Hunting the Wild Pineapple
- Author: Thea Astley
- Language: English
- Publisher: Nelson
- Publication date: 1979
- Publication place: Australia
- Media type: Print (Paperback)
- Pages: 175 pp
- ISBN: 0170054055
- Preceded by: A Kindness Cup
- Followed by: An Item from the Late News

= Hunting the Wild Pineapple =

Short story collection by Thea Astley

Hunting the Wild Pineapple (1979) is a collection of short stories by Australian writer Thea Astley. It was published in paperback by Nelson Publishers in Sydney in 1979.
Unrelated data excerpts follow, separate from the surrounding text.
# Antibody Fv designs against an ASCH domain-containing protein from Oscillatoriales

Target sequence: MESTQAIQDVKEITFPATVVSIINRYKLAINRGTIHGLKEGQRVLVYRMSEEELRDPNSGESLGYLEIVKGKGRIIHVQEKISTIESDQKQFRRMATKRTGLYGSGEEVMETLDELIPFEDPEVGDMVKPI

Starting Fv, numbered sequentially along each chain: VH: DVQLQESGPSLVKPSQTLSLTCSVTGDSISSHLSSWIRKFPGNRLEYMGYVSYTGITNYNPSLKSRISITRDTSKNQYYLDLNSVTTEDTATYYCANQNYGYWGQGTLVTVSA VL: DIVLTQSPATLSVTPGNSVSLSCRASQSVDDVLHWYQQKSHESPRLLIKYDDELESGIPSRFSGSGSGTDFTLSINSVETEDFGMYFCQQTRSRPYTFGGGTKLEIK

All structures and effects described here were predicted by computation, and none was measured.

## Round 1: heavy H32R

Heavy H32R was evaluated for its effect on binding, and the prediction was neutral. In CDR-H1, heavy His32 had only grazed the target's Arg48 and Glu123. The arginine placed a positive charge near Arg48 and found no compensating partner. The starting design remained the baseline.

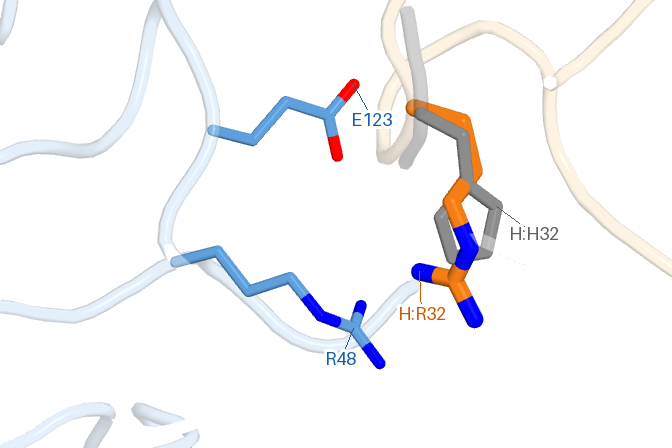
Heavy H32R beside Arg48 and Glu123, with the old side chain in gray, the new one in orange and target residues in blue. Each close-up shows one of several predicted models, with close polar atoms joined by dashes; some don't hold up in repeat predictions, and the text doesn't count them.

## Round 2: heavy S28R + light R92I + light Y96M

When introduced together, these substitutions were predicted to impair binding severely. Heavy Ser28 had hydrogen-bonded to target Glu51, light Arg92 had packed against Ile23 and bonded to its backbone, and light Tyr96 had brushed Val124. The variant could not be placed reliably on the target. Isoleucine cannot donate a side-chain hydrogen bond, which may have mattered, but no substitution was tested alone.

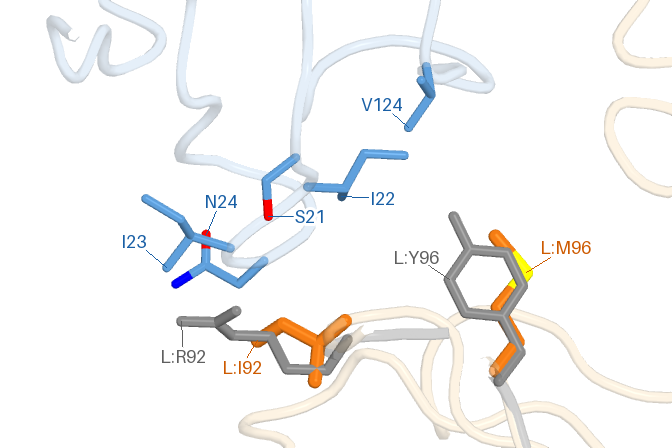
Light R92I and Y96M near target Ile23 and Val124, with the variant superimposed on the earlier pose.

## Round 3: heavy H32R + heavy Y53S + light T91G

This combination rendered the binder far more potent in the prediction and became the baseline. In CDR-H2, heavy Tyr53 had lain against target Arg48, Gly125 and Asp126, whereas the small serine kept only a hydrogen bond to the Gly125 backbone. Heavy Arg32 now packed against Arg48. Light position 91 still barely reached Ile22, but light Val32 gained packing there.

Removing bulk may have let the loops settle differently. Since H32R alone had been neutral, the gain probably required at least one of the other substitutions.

The collection includes 8 original stories by the author.

==Contents==

| * "North: Some Compass Readings: Eden" * "The Curate Breaker" * "Hunting the Wild Pineapple" * "A Northern Belle" * "Petals from Blown Roses..." * "Ladies Only Ned Apply" * "Write Me, Son, Write Me" * "A Man Who is Tired of Swiper's Creek is Tired of Life" |

==Synopsis==
The 8 stories in this collection are all narrated by Leverson who has been seduced by North Queensland's beauty and strangeness. He observed both southern imports, as well as long-term Queensland residents, equally.

==Critical reception==
Lyn Frost, writing in The Canberra Times noted that the collection "gives an award-winning Australian author full rein. Astley, a Queenslander, has returned there to write and discovered a whole new population...Astley conveys 'a lot of sad poetry' and humour about the place which is 'a kind of carpet-bagger's paradise'."

==Publication history==
The collection was also published as follows:

- Penguin, Australia, 1981
- G. P. Putnam's Sons, USA, 1991

==Awards==
The collection won the Colin Roderick Award in 1979.